Serhii Zgurets, the director of the Ukrainian consulting firm Defense Express, also believed that the Ukrainian army’s logistical problems, and the fact that they are significantly outnumbered by Russian forces, meant that the Ukrainian army would withdraw from the Kursk region. He told DW that Russia had stationed around 60,000 soldiers along this section of the front.
“The logistical component is the Achilles heel,” he said. “If Ukraine retreats to its own territory, this will improve the defense capability of its brigades.”

Zgurets did not think it made political sense any longer for Kyiv to maintain positions in the Kursk region for use in a possible territorial exchange between Ukraine and Russia, since US President Trump had completely ignored this as a potential component of negotiations.
“Military objectives are now taking precedence, and these have largely been achieved: minimizing the risk for Ukraine’s Sumy region, diverting a certain number of Russian troops from other fronts, and inflicting maximum damage on them,” the defense expert explained.
Among Western observers, opinions differ with regard to the outcome of the Ukrainian military’s Kursk operation. In an interview with the German broadcaster ZDF, Nico Lange, a former advisor to Germany’s defense ministry, assessed it as a success.
“From the Ukrainian perspective, it’s clear: As long as there is fighting in the Kursk region, those forces are not engaged in fighting in Ukraine. As long as the Russians are deploying their air force to drop glide bombs on their own villages, those bombs are not falling on Ukrainian towns,” Lange said.
In his view, the Kursk operation has revealed the weakness of the Russian army. The Kremlin demanded that it expel Ukrainian forces from Russian territory as fast as possible, and it was unable to do so.

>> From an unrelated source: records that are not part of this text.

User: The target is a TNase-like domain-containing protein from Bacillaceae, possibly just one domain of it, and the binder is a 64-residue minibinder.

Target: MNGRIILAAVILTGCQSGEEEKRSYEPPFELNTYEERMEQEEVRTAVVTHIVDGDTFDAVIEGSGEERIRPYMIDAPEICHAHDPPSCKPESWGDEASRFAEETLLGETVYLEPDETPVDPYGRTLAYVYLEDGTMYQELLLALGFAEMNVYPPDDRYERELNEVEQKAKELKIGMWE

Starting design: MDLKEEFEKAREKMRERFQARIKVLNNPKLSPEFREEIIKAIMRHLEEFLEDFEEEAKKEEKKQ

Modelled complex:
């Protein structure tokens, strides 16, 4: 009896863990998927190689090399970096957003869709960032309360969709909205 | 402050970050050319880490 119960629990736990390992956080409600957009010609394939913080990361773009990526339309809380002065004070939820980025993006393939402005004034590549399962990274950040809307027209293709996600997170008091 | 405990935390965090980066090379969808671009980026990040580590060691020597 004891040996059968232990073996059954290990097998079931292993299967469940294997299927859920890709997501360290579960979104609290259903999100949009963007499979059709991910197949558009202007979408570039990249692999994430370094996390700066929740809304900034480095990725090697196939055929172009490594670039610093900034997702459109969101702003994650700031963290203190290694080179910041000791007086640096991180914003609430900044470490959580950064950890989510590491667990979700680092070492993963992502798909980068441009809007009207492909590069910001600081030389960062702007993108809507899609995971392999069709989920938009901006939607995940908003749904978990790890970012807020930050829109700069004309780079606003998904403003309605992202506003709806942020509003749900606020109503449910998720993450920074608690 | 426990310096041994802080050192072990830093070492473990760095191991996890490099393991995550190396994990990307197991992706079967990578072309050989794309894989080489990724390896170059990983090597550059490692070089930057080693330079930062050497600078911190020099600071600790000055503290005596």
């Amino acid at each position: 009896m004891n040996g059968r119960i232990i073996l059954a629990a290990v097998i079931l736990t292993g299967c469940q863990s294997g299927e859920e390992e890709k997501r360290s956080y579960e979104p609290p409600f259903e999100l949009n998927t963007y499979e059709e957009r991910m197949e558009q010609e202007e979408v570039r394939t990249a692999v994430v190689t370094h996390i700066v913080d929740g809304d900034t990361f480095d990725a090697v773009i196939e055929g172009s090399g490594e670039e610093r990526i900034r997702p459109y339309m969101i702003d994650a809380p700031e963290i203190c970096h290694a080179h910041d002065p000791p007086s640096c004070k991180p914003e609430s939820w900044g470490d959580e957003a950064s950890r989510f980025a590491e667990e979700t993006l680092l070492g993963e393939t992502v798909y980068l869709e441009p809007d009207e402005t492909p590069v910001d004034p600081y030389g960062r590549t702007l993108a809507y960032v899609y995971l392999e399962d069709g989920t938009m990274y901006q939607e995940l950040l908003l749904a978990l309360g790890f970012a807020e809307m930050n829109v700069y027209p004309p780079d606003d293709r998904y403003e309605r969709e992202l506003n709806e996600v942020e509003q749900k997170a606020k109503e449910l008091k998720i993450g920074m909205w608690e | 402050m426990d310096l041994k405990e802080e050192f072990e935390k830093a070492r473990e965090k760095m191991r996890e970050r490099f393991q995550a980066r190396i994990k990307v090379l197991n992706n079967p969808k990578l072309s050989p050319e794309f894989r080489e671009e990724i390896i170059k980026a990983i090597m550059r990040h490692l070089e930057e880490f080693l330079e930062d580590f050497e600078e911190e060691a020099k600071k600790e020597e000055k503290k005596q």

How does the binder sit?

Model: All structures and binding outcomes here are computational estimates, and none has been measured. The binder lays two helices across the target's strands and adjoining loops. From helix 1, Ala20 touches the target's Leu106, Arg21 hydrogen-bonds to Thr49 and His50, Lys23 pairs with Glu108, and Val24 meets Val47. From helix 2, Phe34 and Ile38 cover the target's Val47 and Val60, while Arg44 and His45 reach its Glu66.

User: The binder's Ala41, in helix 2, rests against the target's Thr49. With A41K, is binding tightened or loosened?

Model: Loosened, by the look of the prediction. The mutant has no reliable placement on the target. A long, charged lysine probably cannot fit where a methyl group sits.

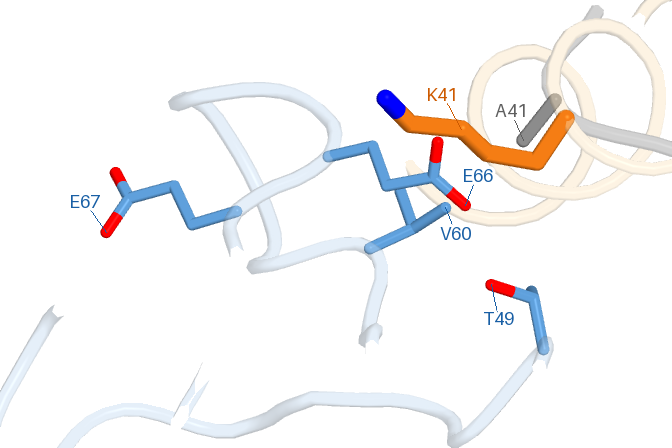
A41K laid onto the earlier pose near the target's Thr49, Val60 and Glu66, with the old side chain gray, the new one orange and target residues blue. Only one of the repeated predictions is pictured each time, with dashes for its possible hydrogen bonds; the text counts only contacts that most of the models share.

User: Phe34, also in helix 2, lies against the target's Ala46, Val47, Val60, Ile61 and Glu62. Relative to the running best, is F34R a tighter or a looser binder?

Putin pays surprise visit to Russian front region in Kursk
Was the Kursk operation a mistake?
However, some Western experts have also criticized Ukraine’s Kursk operation, and consider it a waste of resources. Marina Miron, a post-doctoral researcher in the Department of War Studies at King’s College London, is one of those who take this view.
Miron commented that Russia did not transfer troops into Kursk from other fronts — in Donbass, for example — as the Ukrainians had hoped. Furthermore, she said, the occupation of Russian territories lost significance for Ukraine when it became clear that it would not succeed in capturing strategically important sites such as the nuclear power plant in Kursk.
“From a perspective of military strategy, it was a catastrophic choice,” Miron said. “It prolonged the line of contact, with Ukrainian armed forces having already, at that point, shortages of equipment and manpower.”
The Austrian colonel Markus Reisner believed that a definitive assessment of the outcome of the Kursk operation could only be made once the withdrawal of Ukrainian forces from Kursk — which he saw as inevitable — was complete. Only then would it be clear whether the withdrawal proceeded in an orderly manner, and what losses were incurred.
“The biggest risk factor is that chaos or panic will break out — a scenario that affected Russian troops near Kharkiv in 2022,” Reisner said. Back then, the Russians were not prepared for a Ukrainian counteroffensive, and were forced to beat a hasty retreat from Ukrainian territories they had captured. Many Russians were taken prisoner, and Ukraine was able to seize large quantities of heavy military equipment.
This article was originally written in Ukrainian.